About this exercise
The answer must be an exact copy of the lines from the one containing "2. R23Y + I59V." through the last line of the records, with the pictures left out.

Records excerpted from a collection
[Start of Attachment]

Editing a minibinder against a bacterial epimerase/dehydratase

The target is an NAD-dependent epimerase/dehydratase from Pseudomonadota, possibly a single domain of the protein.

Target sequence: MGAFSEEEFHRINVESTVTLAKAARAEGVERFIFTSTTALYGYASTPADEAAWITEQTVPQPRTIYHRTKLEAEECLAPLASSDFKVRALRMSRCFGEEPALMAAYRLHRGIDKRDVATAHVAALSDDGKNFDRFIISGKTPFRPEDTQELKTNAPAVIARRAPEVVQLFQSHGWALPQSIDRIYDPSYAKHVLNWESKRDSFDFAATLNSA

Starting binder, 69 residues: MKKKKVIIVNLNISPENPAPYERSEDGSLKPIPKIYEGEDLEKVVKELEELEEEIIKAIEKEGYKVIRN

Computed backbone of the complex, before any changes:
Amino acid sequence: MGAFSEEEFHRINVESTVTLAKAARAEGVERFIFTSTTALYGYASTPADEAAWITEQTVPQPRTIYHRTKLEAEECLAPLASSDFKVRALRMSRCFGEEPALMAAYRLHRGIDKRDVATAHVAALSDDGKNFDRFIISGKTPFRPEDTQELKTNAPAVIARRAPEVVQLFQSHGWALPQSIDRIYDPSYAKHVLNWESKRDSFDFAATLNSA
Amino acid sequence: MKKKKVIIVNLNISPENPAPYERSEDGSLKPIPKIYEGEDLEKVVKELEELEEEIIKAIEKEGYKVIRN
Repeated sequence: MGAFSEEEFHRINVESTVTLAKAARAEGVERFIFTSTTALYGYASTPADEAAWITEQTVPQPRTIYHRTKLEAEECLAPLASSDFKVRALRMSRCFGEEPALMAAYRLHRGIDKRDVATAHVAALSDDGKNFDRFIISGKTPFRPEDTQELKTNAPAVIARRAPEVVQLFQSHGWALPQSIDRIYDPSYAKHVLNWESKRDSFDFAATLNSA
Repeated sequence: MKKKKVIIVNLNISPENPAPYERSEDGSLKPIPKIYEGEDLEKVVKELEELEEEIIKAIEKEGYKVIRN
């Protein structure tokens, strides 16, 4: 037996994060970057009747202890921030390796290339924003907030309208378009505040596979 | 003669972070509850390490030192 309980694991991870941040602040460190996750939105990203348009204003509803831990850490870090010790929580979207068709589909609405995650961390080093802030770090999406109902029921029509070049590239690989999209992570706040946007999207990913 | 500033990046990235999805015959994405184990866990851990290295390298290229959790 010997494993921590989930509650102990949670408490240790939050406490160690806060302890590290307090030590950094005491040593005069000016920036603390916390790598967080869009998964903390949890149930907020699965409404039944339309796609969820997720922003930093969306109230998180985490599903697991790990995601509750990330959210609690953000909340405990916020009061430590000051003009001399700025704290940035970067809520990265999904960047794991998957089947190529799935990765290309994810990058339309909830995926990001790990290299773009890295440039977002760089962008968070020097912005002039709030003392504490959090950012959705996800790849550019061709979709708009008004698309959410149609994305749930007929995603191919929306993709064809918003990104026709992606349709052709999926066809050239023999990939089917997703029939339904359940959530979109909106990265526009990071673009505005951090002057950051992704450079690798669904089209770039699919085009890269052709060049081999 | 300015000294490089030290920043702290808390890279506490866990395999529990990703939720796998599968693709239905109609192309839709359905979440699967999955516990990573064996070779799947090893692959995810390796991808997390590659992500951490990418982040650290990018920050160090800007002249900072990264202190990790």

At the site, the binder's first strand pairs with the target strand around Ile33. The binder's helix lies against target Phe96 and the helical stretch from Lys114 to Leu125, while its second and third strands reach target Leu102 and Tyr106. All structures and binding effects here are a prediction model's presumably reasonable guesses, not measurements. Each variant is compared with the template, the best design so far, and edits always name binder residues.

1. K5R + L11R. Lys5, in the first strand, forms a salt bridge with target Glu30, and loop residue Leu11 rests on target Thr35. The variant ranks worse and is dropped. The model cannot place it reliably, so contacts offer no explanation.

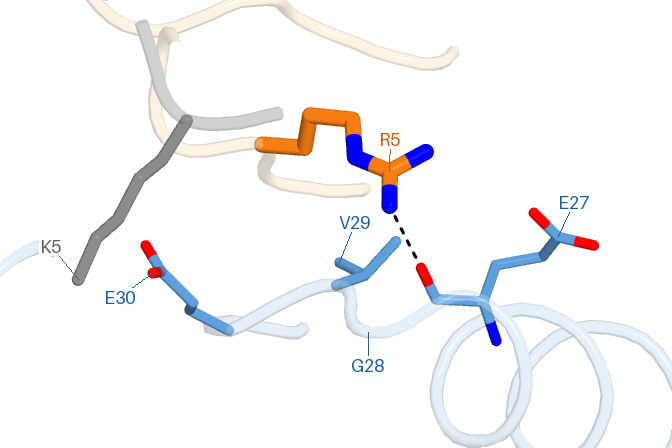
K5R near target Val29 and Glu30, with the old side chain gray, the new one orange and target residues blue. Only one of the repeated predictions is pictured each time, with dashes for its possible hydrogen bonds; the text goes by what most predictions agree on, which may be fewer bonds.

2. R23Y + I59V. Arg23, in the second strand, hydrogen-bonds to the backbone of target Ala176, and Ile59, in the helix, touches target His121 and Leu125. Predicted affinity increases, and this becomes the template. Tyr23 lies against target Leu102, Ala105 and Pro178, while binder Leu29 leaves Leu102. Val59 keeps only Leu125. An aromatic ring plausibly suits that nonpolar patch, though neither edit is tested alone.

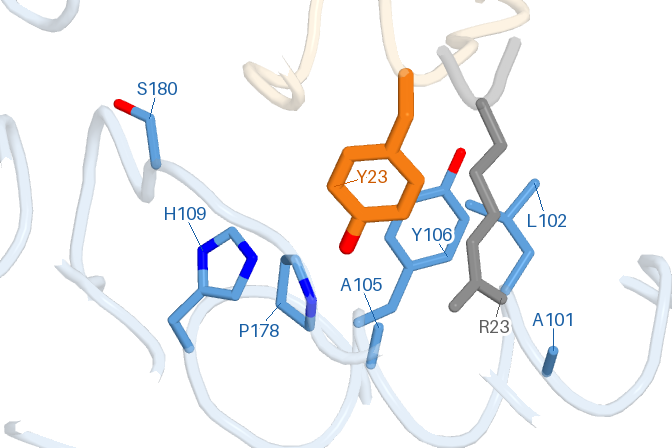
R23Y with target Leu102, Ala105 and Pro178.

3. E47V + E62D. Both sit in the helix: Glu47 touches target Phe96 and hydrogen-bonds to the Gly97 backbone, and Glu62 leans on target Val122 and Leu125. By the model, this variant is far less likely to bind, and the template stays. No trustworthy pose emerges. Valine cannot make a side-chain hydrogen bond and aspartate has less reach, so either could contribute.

[End of Attachment]

Answer space
2. R23Y + I59V. Arg23, in the second strand, hydrogen-bonds to the backbone of target Ala176, and Ile59, in the helix, touches target His121 and Leu125. Predicted affinity increases, and this becomes the template. Tyr23 lies against target Leu102, Ala105 and Pro178, while binder Leu29 leaves Leu102. Val59 keeps only Leu125. An aromatic ring plausibly suits that nonpolar patch, though neither edit is tested alone.

R23Y with target Leu102, Ala105 and Pro178.

3. E47V + E62D. Both sit in the helix: Glu47 touches target Phe96 and hydrogen-bonds to the Gly97 backbone, and Glu62 leans on target Val122 and Leu125. By the model, this variant is far less likely to bind, and the template stays. No trustworthy pose emerges. Valine cannot make a side-chain hydrogen bond and aspartate has less reach, so either could contribute.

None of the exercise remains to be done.